Obamacare could crash and burn. But maybe that's a good thing, says T.R. Reid.

Ted S. McGregor Jr.

In the summer of 2009, as the debate over health care reform geared up on Capitol Hill, a powerful new book proved our health care system is badly broken. Not only is America’s system bankrupting us, but The Healing of America also illustrated that it’s immoral — allowing people to die because they can’t afford insurance.

Now, with Obamacare awaiting full implementation, the problems persist — so much so that the book’s author, journalist T.R. Reid, remains in high demand. He spoke here in Spokane earlier this week, discussing common sense solutions for America.

Reid’s book investigates how other nations pay for health care. His findings are shocking; not only do all other industrialized countries cover every citizen, but they do it for far, far less than we spend.

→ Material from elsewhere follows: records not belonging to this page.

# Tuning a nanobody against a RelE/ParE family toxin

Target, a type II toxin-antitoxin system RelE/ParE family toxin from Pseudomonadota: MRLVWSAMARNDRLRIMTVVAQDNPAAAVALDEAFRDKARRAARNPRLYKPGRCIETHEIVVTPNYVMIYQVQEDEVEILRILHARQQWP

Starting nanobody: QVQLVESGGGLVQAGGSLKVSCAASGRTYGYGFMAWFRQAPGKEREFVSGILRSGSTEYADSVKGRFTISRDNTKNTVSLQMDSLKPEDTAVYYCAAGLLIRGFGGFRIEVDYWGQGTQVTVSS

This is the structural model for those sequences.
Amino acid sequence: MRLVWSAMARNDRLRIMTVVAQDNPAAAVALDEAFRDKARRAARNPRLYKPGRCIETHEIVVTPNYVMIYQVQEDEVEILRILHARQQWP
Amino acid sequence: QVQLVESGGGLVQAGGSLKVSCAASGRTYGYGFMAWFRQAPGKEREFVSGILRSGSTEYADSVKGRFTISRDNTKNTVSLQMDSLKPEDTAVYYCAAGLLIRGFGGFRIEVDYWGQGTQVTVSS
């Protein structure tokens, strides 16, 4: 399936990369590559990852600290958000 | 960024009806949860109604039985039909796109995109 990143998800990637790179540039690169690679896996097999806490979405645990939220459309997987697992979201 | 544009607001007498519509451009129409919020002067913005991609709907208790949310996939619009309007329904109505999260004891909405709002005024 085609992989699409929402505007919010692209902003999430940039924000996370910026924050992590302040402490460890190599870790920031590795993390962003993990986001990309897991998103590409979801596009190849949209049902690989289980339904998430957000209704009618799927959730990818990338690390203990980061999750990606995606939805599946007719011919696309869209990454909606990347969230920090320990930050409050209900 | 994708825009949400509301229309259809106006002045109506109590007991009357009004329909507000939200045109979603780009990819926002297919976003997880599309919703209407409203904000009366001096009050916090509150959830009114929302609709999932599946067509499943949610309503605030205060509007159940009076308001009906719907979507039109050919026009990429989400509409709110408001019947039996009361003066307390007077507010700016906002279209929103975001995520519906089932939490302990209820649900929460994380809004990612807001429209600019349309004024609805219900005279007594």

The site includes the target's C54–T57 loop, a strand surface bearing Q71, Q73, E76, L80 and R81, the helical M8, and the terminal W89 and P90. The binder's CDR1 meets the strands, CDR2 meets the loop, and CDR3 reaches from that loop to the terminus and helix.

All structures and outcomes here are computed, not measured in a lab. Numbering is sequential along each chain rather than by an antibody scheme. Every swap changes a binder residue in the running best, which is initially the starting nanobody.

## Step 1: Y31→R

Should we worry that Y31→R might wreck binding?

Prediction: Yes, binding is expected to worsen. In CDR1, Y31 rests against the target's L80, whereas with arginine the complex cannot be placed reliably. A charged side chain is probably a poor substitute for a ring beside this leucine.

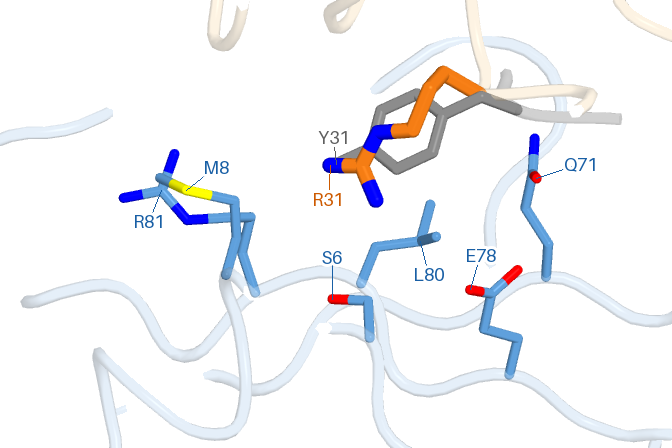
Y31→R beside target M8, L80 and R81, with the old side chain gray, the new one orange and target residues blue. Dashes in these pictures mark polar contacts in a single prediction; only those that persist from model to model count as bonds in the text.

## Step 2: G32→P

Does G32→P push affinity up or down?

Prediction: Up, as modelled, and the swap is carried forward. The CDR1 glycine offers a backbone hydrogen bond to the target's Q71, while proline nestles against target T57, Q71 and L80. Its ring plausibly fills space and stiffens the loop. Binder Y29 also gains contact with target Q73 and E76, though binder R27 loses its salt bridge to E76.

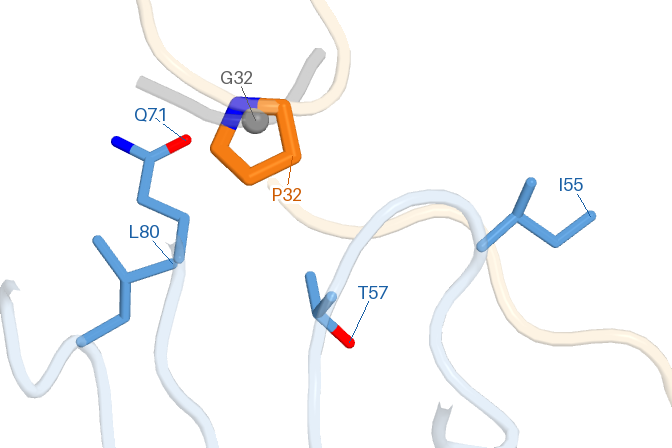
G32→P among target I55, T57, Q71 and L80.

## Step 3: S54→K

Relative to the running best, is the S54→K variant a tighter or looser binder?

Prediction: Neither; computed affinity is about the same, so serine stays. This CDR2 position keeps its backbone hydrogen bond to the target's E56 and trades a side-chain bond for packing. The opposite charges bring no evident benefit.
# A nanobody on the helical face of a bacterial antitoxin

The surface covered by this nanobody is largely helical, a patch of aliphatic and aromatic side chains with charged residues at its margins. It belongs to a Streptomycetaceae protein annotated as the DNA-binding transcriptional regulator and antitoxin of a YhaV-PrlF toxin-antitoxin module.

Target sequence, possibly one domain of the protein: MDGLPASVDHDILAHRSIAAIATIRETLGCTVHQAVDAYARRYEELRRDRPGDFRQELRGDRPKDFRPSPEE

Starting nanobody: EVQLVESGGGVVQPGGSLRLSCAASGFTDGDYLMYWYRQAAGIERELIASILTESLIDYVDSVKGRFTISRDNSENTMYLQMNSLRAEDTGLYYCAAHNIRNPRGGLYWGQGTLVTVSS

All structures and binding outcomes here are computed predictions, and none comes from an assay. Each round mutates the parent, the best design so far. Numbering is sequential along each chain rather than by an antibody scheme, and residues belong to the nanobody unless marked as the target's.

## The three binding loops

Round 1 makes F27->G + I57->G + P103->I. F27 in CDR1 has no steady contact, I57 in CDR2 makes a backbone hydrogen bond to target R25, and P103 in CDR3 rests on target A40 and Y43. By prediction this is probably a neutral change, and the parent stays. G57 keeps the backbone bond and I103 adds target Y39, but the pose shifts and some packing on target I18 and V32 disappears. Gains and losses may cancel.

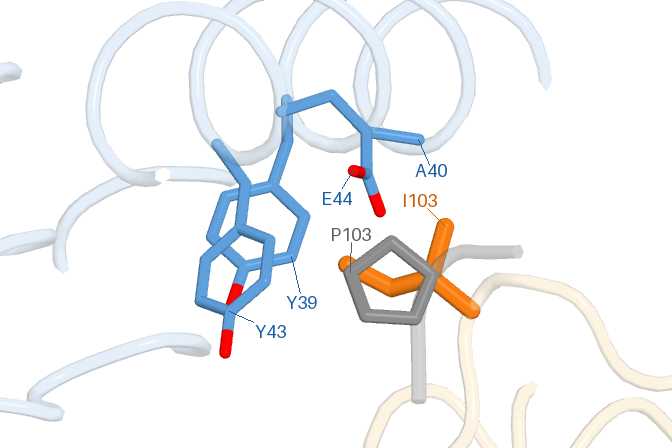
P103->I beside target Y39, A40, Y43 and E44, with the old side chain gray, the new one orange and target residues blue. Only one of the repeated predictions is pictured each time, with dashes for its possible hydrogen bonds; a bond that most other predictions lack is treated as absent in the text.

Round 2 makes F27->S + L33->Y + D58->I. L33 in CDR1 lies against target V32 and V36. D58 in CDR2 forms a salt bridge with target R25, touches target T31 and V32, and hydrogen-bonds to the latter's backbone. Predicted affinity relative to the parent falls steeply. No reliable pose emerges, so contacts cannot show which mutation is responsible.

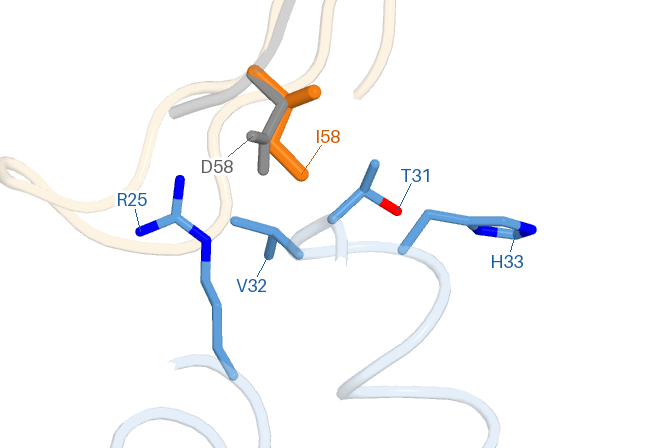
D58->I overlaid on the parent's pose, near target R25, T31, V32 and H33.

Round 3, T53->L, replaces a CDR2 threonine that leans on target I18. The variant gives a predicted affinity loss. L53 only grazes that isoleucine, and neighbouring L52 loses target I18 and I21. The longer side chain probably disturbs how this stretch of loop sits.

In Great Britain, an army of general practitioners fiercely defends every pound that might get spent; in Japan, there are 3,500 insurance plans — all are not-for profit, and everyone is required to pick one.

Here in the United States, our private insurance adds 20 percent to every transaction via administrative costs and profit; 44,000 Americans die from lack of health insurance each year — more than are killed by breast cancer; and Canadians, whose system our politicians routinely mock, live three years longer than Americans.

We’ve let our system run amok, with costs spiraling out of control. A Kaiser Family Foundation study just found that insurance costs jumped by 9 percent for families this year — the biggest jump since 2005.

Obamacare — aka the Affordable Care Act — aims to reverse or at least slow this trend. Reid thinks the Supreme Court will wade into politics as it considers the challenge to the new law; he predicts the requirement that every American buy health insurance — the key to Obamacare — will be struck down early next year. But he also envisions that such a decision would put all kinds of more vigorous reforms back on the table, from single payer (like in Great Britain) to regulated, not-for-profit insurance (like Japan).

In the end, Obamacare was too tepid for the task; it failed to cover all Americans and promised only marginal cost savings. Still, most Americans want this problem fixed, so killing the one reform we did agree to could backfire on those who defend our broken status quo. If the Supreme Court goes activist on this one, it could reframe the 2012 presidential election — and, Reid hopes, finally set us on a course to real health care reform.

Ted S. McGregor Jr. is the Editor and Publisher of The Inlander.